'''
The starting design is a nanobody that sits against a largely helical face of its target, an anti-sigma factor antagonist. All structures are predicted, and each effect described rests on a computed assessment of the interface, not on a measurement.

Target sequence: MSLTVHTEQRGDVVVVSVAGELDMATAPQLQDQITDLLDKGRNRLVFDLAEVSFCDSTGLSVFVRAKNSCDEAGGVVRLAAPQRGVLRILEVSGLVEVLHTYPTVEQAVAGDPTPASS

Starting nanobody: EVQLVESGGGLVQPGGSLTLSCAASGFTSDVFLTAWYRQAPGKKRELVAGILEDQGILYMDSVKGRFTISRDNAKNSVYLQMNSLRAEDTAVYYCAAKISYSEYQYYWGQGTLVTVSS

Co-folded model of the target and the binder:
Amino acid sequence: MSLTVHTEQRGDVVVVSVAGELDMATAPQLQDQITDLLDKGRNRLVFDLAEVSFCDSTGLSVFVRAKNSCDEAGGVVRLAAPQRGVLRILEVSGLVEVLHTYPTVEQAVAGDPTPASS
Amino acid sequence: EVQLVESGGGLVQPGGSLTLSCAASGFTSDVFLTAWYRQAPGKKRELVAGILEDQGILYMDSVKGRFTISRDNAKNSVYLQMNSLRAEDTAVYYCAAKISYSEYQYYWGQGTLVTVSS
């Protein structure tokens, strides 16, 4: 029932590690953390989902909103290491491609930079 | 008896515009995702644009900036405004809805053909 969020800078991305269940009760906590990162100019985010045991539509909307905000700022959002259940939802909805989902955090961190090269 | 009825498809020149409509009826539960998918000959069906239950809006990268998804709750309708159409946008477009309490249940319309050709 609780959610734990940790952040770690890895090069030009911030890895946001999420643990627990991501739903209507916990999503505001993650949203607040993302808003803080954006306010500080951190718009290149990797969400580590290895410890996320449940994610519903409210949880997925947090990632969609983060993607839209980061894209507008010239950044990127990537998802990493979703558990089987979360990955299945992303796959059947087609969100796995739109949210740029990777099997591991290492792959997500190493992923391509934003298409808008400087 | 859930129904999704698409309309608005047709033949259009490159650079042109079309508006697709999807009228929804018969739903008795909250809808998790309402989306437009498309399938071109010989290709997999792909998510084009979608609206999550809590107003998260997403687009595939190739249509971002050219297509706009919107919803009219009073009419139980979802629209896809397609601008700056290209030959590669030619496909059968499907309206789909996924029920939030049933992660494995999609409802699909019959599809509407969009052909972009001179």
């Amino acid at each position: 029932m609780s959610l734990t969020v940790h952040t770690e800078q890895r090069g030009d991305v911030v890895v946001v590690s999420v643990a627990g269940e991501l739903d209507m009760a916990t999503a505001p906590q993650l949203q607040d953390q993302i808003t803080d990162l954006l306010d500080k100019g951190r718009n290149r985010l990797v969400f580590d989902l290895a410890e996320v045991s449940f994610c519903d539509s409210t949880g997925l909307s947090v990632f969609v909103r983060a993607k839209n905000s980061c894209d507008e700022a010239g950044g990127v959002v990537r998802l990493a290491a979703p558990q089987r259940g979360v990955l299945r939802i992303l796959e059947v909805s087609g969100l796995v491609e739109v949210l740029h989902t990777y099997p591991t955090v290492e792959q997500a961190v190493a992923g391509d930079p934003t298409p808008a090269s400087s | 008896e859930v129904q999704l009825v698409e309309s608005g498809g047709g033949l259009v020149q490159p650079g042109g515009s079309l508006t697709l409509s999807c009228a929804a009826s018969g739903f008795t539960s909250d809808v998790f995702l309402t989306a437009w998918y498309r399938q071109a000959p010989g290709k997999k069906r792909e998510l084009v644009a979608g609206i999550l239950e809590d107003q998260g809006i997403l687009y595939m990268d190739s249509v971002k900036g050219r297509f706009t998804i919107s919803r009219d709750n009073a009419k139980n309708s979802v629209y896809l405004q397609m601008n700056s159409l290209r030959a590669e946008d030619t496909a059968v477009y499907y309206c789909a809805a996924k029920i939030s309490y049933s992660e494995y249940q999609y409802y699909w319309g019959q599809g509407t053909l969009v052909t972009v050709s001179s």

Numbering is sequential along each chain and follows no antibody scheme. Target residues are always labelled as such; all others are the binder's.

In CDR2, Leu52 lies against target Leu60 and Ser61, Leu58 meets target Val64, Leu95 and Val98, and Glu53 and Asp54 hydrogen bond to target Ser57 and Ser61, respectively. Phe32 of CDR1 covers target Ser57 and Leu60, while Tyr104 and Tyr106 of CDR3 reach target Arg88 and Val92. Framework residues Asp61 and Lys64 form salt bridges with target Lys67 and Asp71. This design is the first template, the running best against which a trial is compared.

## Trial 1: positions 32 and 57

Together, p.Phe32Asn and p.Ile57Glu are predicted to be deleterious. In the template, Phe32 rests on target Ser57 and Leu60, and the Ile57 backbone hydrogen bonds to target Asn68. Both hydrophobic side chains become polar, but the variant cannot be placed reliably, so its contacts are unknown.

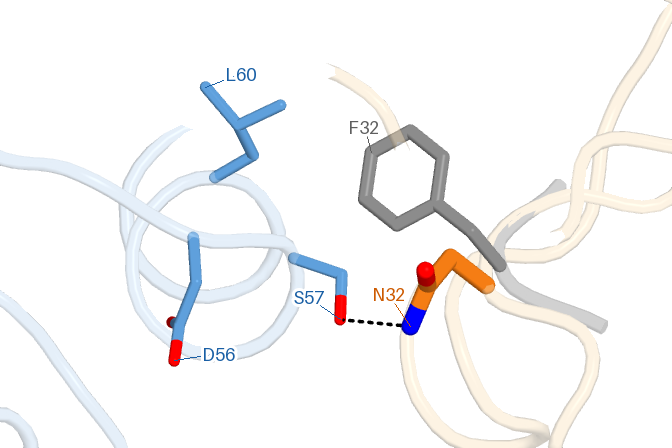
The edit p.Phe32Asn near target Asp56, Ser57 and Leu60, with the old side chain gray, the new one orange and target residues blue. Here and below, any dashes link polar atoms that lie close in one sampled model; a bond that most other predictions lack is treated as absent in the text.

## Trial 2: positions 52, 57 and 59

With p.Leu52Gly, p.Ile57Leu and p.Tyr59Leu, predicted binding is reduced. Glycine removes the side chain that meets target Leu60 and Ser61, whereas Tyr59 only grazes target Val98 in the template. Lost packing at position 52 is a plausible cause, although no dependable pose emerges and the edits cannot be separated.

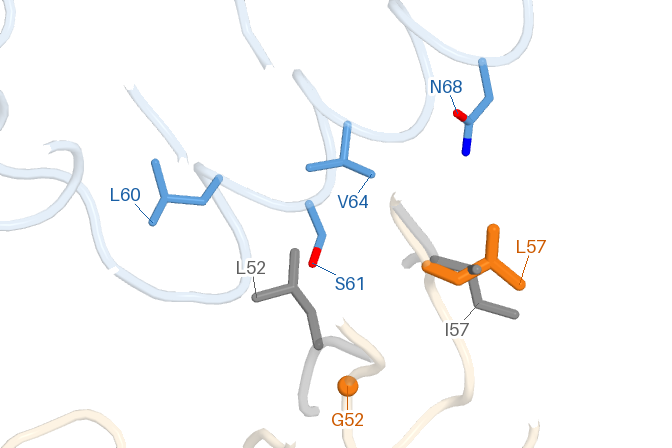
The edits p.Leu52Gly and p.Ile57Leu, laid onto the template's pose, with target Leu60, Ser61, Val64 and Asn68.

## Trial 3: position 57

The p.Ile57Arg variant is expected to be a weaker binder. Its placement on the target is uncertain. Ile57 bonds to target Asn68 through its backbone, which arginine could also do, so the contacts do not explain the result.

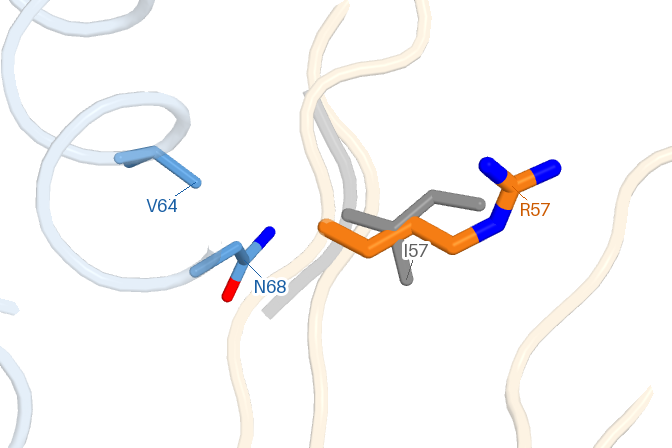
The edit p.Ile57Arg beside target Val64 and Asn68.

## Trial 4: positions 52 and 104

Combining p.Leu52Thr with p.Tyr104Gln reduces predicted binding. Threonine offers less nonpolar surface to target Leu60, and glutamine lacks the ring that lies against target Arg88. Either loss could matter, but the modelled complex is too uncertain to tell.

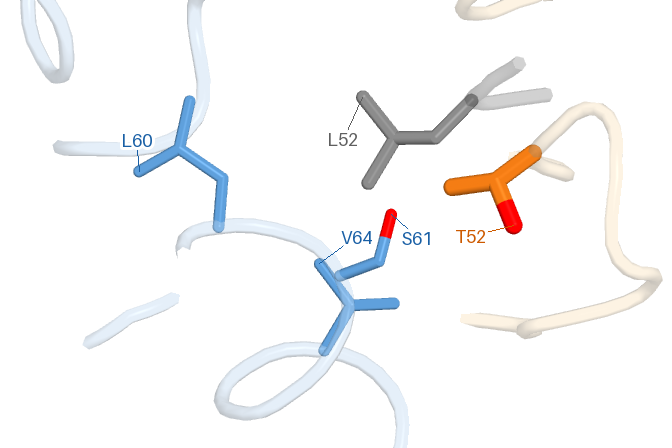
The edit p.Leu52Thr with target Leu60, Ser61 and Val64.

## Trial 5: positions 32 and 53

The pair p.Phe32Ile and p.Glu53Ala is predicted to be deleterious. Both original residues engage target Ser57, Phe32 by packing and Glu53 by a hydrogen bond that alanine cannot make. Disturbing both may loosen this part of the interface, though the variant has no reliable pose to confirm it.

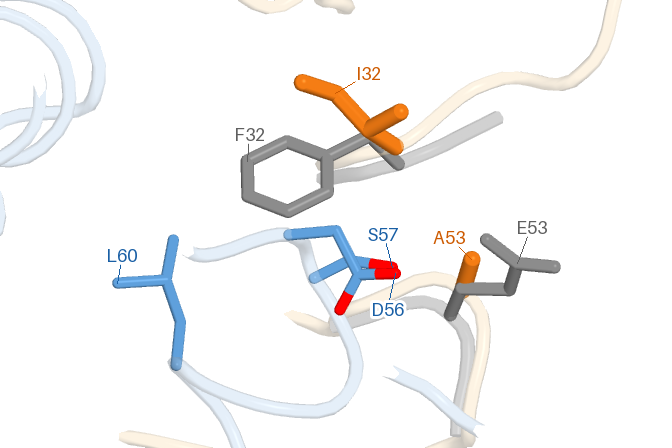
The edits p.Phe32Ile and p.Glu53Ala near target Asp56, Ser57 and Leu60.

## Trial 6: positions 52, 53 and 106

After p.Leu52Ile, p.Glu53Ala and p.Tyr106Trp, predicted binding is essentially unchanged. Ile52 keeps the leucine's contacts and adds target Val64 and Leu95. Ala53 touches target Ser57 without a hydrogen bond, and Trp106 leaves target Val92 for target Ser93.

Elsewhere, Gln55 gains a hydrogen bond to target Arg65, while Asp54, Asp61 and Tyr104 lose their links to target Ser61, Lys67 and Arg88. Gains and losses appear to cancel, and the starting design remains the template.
'''
◆ Work instruction ◆
Pictures stay out of the copy; please restate every record above exactly.

◆ Solution for this exercise ◆
The starting design is a nanobody that sits against a largely helical face of its target, an anti-sigma factor antagonist. All structures are predicted, and each effect described rests on a computed assessment of the interface, not on a measurement.

Target sequence: MSLTVHTEQRGDVVVVSVAGELDMATAPQLQDQITDLLDKGRNRLVFDLAEVSFCDSTGLSVFVRAKNSCDEAGGVVRLAAPQRGVLRILEVSGLVEVLHTYPTVEQAVAGDPTPASS

Starting nanobody: EVQLVESGGGLVQPGGSLTLSCAASGFTSDVFLTAWYRQAPGKKRELVAGILEDQGILYMDSVKGRFTISRDNAKNSVYLQMNSLRAEDTAVYYCAAKISYSEYQYYWGQGTLVTVSS

Co-folded model of the target and the binder:
Amino acid sequence: MSLTVHTEQRGDVVVVSVAGELDMATAPQLQDQITDLLDKGRNRLVFDLAEVSFCDSTGLSVFVRAKNSCDEAGGVVRLAAPQRGVLRILEVSGLVEVLHTYPTVEQAVAGDPTPASS
Amino acid sequence: EVQLVESGGGLVQPGGSLTLSCAASGFTSDVFLTAWYRQAPGKKRELVAGILEDQGILYMDSVKGRFTISRDNAKNSVYLQMNSLRAEDTAVYYCAAKISYSEYQYYWGQGTLVTVSS
């Protein structure tokens, strides 16, 4: 029932590690953390989902909103290491491609930079 | 008896515009995702644009900036405004809805053909 969020800078991305269940009760906590990162100019985010045991539509909307905000700022959002259940939802909805989902955090961190090269 | 009825498809020149409509009826539960998918000959069906239950809006990268998804709750309708159409946008477009309490249940319309050709 609780959610734990940790952040770690890895090069030009911030890895946001999420643990627990991501739903209507916990999503505001993650949203607040993302808003803080954006306010500080951190718009290149990797969400580590290895410890996320449940994610519903409210949880997925947090990632969609983060993607839209980061894209507008010239950044990127990537998802990493979703558990089987979360990955299945992303796959059947087609969100796995739109949210740029990777099997591991290492792959997500190493992923391509934003298409808008400087 | 859930129904999704698409309309608005047709033949259009490159650079042109079309508006697709999807009228929804018969739903008795909250809808998790309402989306437009498309399938071109010989290709997999792909998510084009979608609206999550809590107003998260997403687009595939190739249509971002050219297509706009919107919803009219009073009419139980979802629209896809397609601008700056290209030959590669030619496909059968499907309206789909996924029920939030049933992660494995999609409802699909019959599809509407969009052909972009001179």
């Amino acid at each position: 029932m609780s959610l734990t969020v940790h952040t770690e800078q890895r090069g030009d991305v911030v890895v946001v590690s999420v643990a627990g269940e991501l739903d209507m009760a916990t999503a505001p906590q993650l949203q607040d953390q993302i808003t803080d990162l954006l306010d500080k100019g951190r718009n290149r985010l990797v969400f580590d989902l290895a410890e996320v045991s449940f994610c519903d539509s409210t949880g997925l909307s947090v990632f969609v909103r983060a993607k839209n905000s980061c894209d507008e700022a010239g950044g990127v959002v990537r998802l990493a290491a979703p558990q089987r259940g979360v990955l299945r939802i992303l796959e059947v909805s087609g969100l796995v491609e739109v949210l740029h989902t990777y099997p591991t955090v290492e792959q997500a961190v190493a992923g391509d930079p934003t298409p808008a090269s400087s | 008896e859930v129904q999704l009825v698409e309309s608005g498809g047709g033949l259009v020149q490159p650079g042109g515009s079309l508006t697709l409509s999807c009228a929804a009826s018969g739903f008795t539960s909250d809808v998790f995702l309402t989306a437009w998918y498309r399938q071109a000959p010989g290709k997999k069906r792909e998510l084009v644009a979608g609206i999550l239950e809590d107003q998260g809006i997403l687009y595939m990268d190739s249509v971002k900036g050219r297509f706009t998804i919107s919803r009219d709750n009073a009419k139980n309708s979802v629209y896809l405004q397609m601008n700056s159409l290209r030959a590669e946008d030619t496909a059968v477009y499907y309206c789909a809805a996924k029920i939030s309490y049933s992660e494995y249940q999609y409802y699909w319309g019959q599809g509407t053909l969009v052909t972009v050709s001179s």

Numbering is sequential along each chain and follows no antibody scheme. Target residues are always labelled as such; all others are the binder's.

In CDR2, Leu52 lies against target Leu60 and Ser61, Leu58 meets target Val64, Leu95 and Val98, and Glu53 and Asp54 hydrogen bond to target Ser57 and Ser61, respectively. Phe32 of CDR1 covers target Ser57 and Leu60, while Tyr104 and Tyr106 of CDR3 reach target Arg88 and Val92. Framework residues Asp61 and Lys64 form salt bridges with target Lys67 and Asp71. This design is the first template, the running best against which a trial is compared.

## Trial 1: positions 32 and 57

Together, p.Phe32Asn and p.Ile57Glu are predicted to be deleterious. In the template, Phe32 rests on target Ser57 and Leu60, and the Ile57 backbone hydrogen bonds to target Asn68. Both hydrophobic side chains become polar, but the variant cannot be placed reliably, so its contacts are unknown.

The edit p.Phe32Asn near target Asp56, Ser57 and Leu60, with the old side chain gray, the new one orange and target residues blue. Here and below, any dashes link polar atoms that lie close in one sampled model; a bond that most other predictions lack is treated as absent in the text.

## Trial 2: positions 52, 57 and 59

With p.Leu52Gly, p.Ile57Leu and p.Tyr59Leu, predicted binding is reduced. Glycine removes the side chain that meets target Leu60 and Ser61, whereas Tyr59 only grazes target Val98 in the template. Lost packing at position 52 is a plausible cause, although no dependable pose emerges and the edits cannot be separated.

The edits p.Leu52Gly and p.Ile57Leu, laid onto the template's pose, with target Leu60, Ser61, Val64 and Asn68.

## Trial 3: position 57

The p.Ile57Arg variant is expected to be a weaker binder. Its placement on the target is uncertain. Ile57 bonds to target Asn68 through its backbone, which arginine could also do, so the contacts do not explain the result.

The edit p.Ile57Arg beside target Val64 and Asn68.

## Trial 4: positions 52 and 104

Combining p.Leu52Thr with p.Tyr104Gln reduces predicted binding. Threonine offers less nonpolar surface to target Leu60, and glutamine lacks the ring that lies against target Arg88. Either loss could matter, but the modelled complex is too uncertain to tell.

The edit p.Leu52Thr with target Leu60, Ser61 and Val64.

## Trial 5: positions 32 and 53

The pair p.Phe32Ile and p.Glu53Ala is predicted to be deleterious. Both original residues engage target Ser57, Phe32 by packing and Glu53 by a hydrogen bond that alanine cannot make. Disturbing both may loosen this part of the interface, though the variant has no reliable pose to confirm it.

The edits p.Phe32Ile and p.Glu53Ala near target Asp56, Ser57 and Leu60.

## Trial 6: positions 52, 53 and 106

After p.Leu52Ile, p.Glu53Ala and p.Tyr106Trp, predicted binding is essentially unchanged. Ile52 keeps the leucine's contacts and adds target Val64 and Leu95. Ala53 touches target Ser57 without a hydrogen bond, and Trp106 leaves target Val92 for target Ser93.

Elsewhere, Gln55 gains a hydrogen bond to target Arg65, while Asp54, Asp61 and Tyr104 lose their links to target Ser61, Lys67 and Arg88. Gains and losses appear to cancel, and the starting design remains the template.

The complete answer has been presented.